Nous avons constaté que la justice, au-delà de ne pas rendre justice, constituait la
plupart du temps une double peine pour les victimes.

Nous avons constaté que le système judiciaire était empreint de culture du viol, à
tous les niveaux. Et que cette empreinte ne pourrait se résorber à coups de petites
formations deci-delà, d’un gendarme ou d’un magistrat.
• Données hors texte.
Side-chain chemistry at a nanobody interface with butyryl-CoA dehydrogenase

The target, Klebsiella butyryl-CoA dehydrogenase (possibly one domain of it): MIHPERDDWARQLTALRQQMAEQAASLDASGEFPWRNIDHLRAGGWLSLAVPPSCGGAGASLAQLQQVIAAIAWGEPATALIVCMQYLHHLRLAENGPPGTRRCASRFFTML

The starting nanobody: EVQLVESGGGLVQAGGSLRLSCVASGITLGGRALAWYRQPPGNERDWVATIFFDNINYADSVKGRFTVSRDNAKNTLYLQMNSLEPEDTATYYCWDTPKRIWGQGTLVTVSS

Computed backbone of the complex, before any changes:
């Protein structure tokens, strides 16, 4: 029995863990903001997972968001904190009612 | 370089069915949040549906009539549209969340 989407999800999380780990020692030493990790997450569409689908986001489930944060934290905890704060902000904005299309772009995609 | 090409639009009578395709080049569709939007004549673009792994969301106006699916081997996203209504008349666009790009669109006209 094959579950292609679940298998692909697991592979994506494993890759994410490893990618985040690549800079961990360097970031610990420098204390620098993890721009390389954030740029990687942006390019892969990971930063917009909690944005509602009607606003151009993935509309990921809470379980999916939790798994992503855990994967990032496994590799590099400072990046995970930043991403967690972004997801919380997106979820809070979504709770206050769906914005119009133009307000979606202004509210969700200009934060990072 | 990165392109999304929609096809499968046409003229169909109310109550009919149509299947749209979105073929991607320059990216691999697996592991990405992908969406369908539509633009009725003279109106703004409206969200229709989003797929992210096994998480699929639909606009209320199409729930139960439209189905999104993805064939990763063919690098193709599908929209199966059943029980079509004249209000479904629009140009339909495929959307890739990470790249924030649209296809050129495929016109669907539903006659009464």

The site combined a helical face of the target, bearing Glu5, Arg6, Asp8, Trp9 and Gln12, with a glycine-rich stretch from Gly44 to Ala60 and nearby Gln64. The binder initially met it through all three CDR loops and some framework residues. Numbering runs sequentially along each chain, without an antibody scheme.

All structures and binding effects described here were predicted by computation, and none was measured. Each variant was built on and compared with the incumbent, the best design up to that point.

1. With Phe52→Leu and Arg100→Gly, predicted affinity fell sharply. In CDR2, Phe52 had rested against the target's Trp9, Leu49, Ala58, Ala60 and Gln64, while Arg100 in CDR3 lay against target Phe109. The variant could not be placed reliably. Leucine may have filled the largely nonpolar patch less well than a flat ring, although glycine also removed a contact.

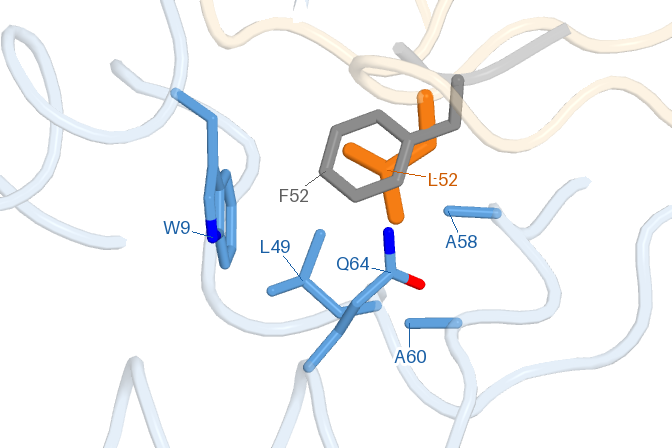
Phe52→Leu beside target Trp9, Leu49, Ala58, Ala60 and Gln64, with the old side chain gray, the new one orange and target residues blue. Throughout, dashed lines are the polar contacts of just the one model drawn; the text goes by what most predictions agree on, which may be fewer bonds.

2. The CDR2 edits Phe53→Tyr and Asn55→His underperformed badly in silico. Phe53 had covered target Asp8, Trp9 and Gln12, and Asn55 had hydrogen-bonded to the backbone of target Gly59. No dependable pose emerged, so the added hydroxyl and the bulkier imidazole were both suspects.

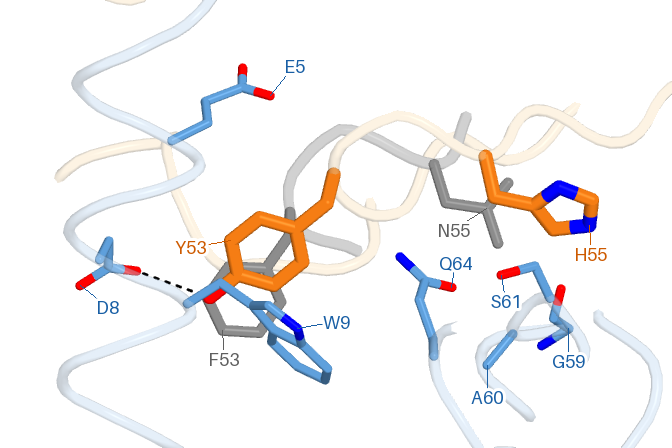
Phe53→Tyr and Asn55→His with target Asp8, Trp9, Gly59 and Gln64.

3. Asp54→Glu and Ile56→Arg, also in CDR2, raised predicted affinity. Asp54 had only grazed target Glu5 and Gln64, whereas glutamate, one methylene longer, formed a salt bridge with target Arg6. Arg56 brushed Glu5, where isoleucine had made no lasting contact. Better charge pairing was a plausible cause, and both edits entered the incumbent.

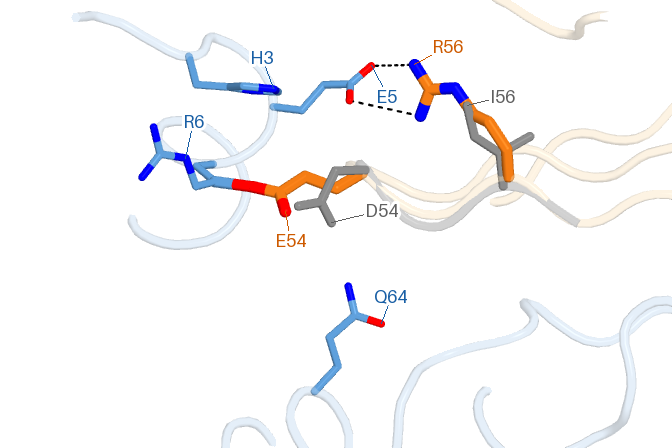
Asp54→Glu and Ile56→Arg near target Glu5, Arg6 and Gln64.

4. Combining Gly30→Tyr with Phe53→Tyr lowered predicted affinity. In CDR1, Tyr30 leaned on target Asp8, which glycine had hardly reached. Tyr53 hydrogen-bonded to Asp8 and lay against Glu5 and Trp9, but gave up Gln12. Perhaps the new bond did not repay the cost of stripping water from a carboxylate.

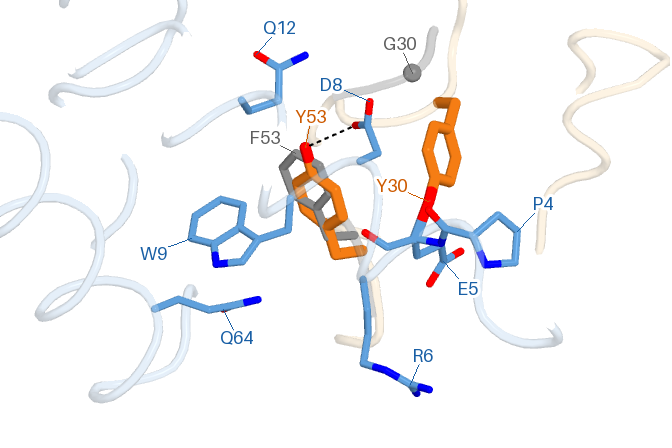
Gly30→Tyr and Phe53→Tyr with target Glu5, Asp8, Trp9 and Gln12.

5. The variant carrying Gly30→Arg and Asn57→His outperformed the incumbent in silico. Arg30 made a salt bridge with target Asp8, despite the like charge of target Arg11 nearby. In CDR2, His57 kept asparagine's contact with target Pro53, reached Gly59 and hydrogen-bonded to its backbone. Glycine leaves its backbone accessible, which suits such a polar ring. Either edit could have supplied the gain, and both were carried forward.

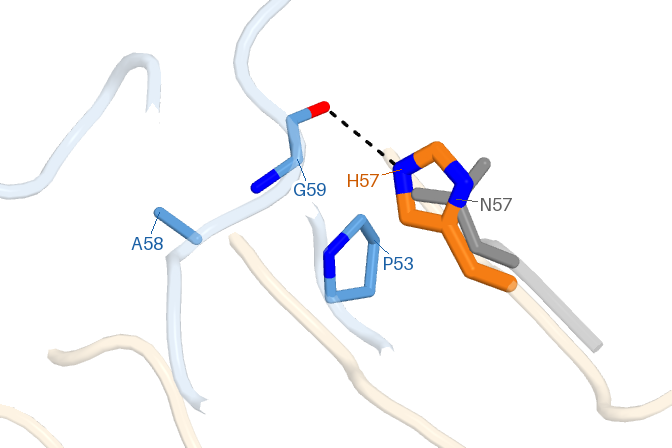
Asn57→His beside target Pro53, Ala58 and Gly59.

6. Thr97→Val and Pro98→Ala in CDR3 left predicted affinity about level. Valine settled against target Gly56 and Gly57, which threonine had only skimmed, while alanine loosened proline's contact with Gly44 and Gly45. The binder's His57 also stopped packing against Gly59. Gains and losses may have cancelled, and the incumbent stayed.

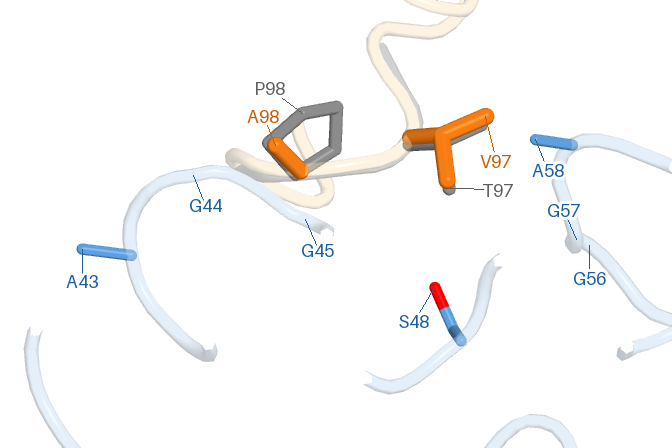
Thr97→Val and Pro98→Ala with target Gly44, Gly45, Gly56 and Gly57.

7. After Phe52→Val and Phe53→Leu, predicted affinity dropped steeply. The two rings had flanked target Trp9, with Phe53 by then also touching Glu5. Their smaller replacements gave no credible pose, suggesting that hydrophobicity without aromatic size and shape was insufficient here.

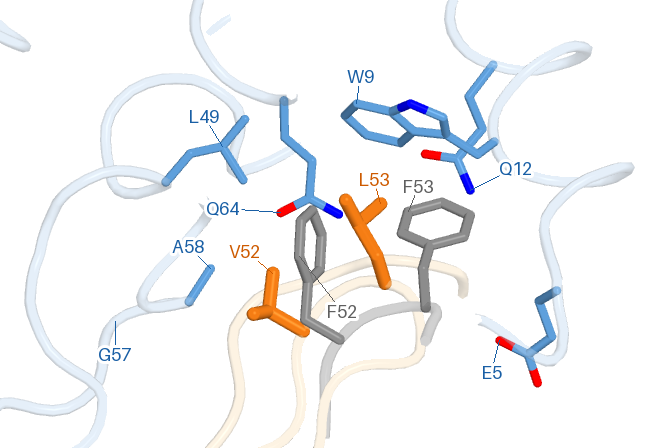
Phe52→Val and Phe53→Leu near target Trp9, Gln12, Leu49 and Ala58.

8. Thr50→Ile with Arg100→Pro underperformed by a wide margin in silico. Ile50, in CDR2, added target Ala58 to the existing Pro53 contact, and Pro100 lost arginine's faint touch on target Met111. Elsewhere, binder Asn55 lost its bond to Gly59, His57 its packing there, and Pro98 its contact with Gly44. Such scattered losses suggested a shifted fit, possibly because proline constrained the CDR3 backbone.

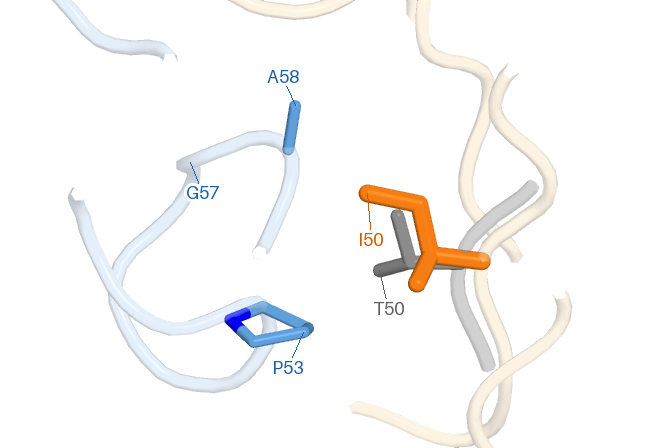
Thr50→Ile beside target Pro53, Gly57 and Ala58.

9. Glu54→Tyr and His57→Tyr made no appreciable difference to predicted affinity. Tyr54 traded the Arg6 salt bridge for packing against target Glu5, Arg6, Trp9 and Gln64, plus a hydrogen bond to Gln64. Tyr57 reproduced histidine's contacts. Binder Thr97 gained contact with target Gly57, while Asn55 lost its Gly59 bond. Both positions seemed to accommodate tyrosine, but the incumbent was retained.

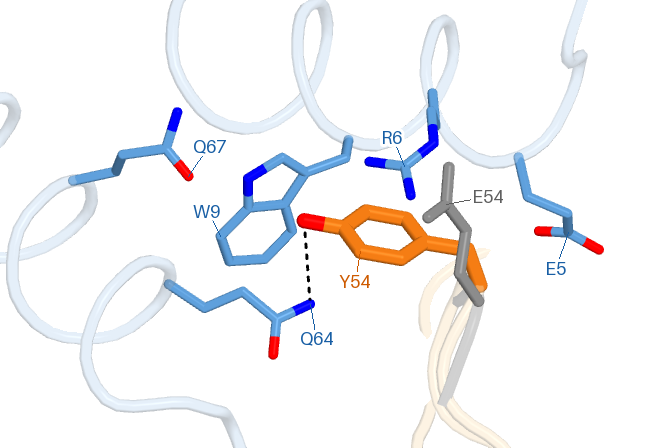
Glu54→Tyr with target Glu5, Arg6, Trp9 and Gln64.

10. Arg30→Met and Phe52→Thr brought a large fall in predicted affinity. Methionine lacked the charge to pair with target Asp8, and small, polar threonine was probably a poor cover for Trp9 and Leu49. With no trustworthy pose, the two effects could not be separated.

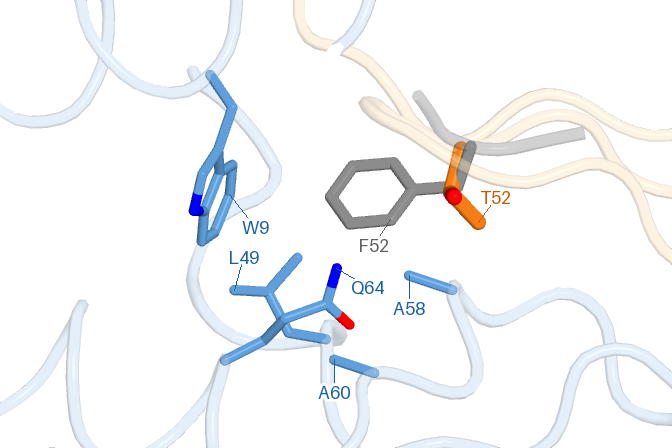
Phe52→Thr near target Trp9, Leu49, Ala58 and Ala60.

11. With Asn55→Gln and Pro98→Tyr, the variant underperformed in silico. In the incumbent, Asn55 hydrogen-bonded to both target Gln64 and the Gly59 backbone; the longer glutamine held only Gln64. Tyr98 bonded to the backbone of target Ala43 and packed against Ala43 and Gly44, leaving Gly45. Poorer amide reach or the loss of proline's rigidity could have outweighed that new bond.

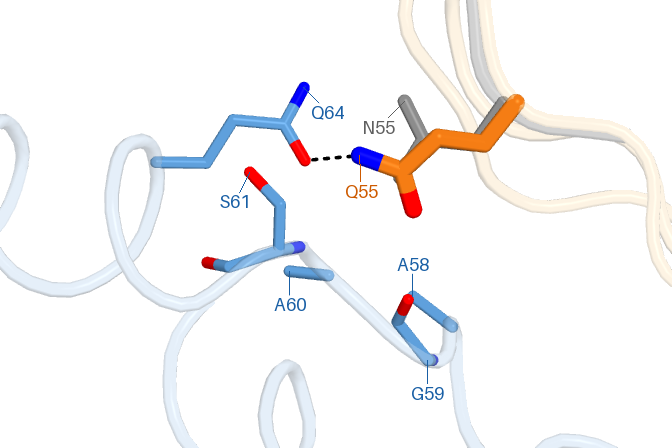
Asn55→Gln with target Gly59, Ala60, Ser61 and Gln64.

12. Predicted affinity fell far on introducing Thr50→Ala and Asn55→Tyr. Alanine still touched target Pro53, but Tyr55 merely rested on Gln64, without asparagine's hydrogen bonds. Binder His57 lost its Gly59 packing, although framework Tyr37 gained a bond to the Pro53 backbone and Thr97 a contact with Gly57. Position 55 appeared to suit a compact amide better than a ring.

Nous avons crié, nous avons pleuré, nous avons été en colère.
Nous sommes en colère.


Tant qu’on peut être ministre et violeur, ministre et défendre « l’inceste heureux »,
tant qu’un président salue un acteur notoirement connu pour être un agresseur
comme « un grand artiste », et on en passe, rien ne bougera. Tant que les
gouvernements successifs ne mettent pas les moyens contre les violences
sexuelles, rien ne bougera. Tant qu’on ne traitera pas les violences sexuelles sur
les femmes et les enfants comme le problème de santé publique numéro 1 dans
le monde, rien ne bougera.

En 10 ans, notre association féministe – et bénévole – a accompagné et conseillé
une centaine de femmes dans leurs démarches judiciaires, ou dans leurs
questionnements d’en entamer. Certaines militantes sont là depuis le début,
d’autres sont parties, d’autres ont eu besoin de pauses. Depuis deux ans, nous
allons de pauses en redéfinitions, de nouvelles tentatives de trouver justice en
envie de nous cryogéniser pendant mille ans et de réapparaitre sur une île non-
mixte…

Nous n’avons jamais pensé que le patriarcat disparaitrait uniquement grâce à des
lois. Nous n’avons jamais pensé que la répression pouvait éradiquer les violences.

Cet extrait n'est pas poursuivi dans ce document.